Your task - Reproduce the top of the data verbatim, through and including the line that contains "In silico complex, binder".

Excerpted data -
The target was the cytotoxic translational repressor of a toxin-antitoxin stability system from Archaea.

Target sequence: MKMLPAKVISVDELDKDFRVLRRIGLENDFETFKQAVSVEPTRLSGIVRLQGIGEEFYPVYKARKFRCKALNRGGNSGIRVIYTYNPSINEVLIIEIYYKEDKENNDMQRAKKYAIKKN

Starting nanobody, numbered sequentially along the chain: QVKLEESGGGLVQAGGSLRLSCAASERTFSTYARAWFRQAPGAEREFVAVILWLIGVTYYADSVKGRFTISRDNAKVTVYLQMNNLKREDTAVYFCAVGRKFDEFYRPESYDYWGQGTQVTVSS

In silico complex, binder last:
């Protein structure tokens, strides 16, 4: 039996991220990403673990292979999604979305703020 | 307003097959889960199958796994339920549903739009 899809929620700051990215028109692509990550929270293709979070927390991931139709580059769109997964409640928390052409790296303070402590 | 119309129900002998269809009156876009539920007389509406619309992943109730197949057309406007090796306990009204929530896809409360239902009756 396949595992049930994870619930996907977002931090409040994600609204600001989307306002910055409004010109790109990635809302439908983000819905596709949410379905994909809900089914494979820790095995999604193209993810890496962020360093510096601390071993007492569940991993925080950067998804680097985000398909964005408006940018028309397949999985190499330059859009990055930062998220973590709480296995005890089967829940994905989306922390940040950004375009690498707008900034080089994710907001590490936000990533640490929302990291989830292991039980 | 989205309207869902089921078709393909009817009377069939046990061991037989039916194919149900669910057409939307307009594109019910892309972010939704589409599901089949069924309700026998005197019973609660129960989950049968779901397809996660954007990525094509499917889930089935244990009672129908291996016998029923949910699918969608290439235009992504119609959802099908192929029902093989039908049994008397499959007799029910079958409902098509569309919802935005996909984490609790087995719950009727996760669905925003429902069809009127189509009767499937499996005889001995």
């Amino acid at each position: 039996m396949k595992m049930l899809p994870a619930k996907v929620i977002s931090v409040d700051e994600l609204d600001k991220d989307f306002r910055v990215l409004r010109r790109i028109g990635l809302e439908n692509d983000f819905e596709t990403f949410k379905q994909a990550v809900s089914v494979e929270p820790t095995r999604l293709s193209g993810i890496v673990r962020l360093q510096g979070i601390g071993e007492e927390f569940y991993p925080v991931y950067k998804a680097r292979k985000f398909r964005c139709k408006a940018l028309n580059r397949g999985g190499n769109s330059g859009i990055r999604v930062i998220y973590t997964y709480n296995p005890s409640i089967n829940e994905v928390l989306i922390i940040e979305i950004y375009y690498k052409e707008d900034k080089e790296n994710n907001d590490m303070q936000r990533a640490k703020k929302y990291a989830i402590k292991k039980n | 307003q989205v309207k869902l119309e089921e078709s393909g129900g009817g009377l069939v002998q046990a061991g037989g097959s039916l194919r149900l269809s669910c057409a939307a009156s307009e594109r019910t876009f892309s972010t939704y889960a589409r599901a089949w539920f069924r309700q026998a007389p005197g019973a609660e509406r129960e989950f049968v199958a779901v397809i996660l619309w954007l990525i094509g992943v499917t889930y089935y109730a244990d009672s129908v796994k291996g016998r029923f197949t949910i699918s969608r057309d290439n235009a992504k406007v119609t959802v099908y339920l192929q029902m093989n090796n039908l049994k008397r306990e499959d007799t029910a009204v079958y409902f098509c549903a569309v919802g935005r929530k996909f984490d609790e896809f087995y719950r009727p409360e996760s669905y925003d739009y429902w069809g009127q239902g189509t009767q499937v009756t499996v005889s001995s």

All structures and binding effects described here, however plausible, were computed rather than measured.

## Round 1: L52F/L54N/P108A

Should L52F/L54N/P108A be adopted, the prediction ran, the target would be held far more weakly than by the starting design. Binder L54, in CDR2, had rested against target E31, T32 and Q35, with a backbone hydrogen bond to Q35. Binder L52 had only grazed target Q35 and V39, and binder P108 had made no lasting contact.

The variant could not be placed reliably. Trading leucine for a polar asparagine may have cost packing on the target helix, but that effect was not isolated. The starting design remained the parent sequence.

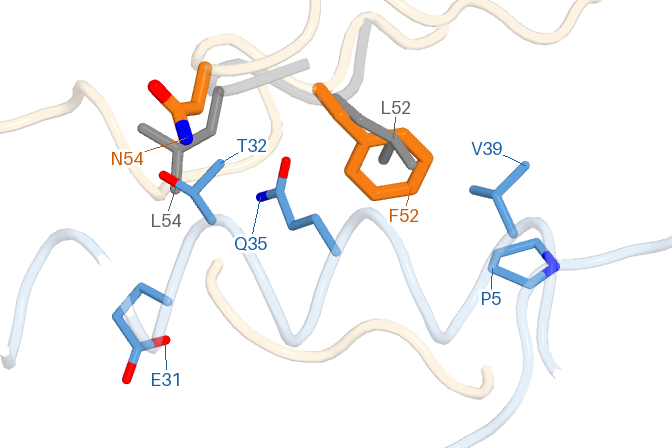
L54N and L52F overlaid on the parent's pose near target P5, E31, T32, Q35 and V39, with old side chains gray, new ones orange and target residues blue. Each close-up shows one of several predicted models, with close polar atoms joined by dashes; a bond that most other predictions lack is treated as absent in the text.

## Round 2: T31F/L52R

Response -
The target was the cytotoxic translational repressor of a toxin-antitoxin stability system from Archaea.

Target sequence: MKMLPAKVISVDELDKDFRVLRRIGLENDFETFKQAVSVEPTRLSGIVRLQGIGEEFYPVYKARKFRCKALNRGGNSGIRVIYTYNPSINEVLIIEIYYKEDKENNDMQRAKKYAIKKN

Starting nanobody, numbered sequentially along the chain: QVKLEESGGGLVQAGGSLRLSCAASERTFSTYARAWFRQAPGAEREFVAVILWLIGVTYYADSVKGRFTISRDNAKVTVYLQMNNLKREDTAVYFCAVGRKFDEFYRPESYDYWGQGTQVTVSS

In silico complex, binder last:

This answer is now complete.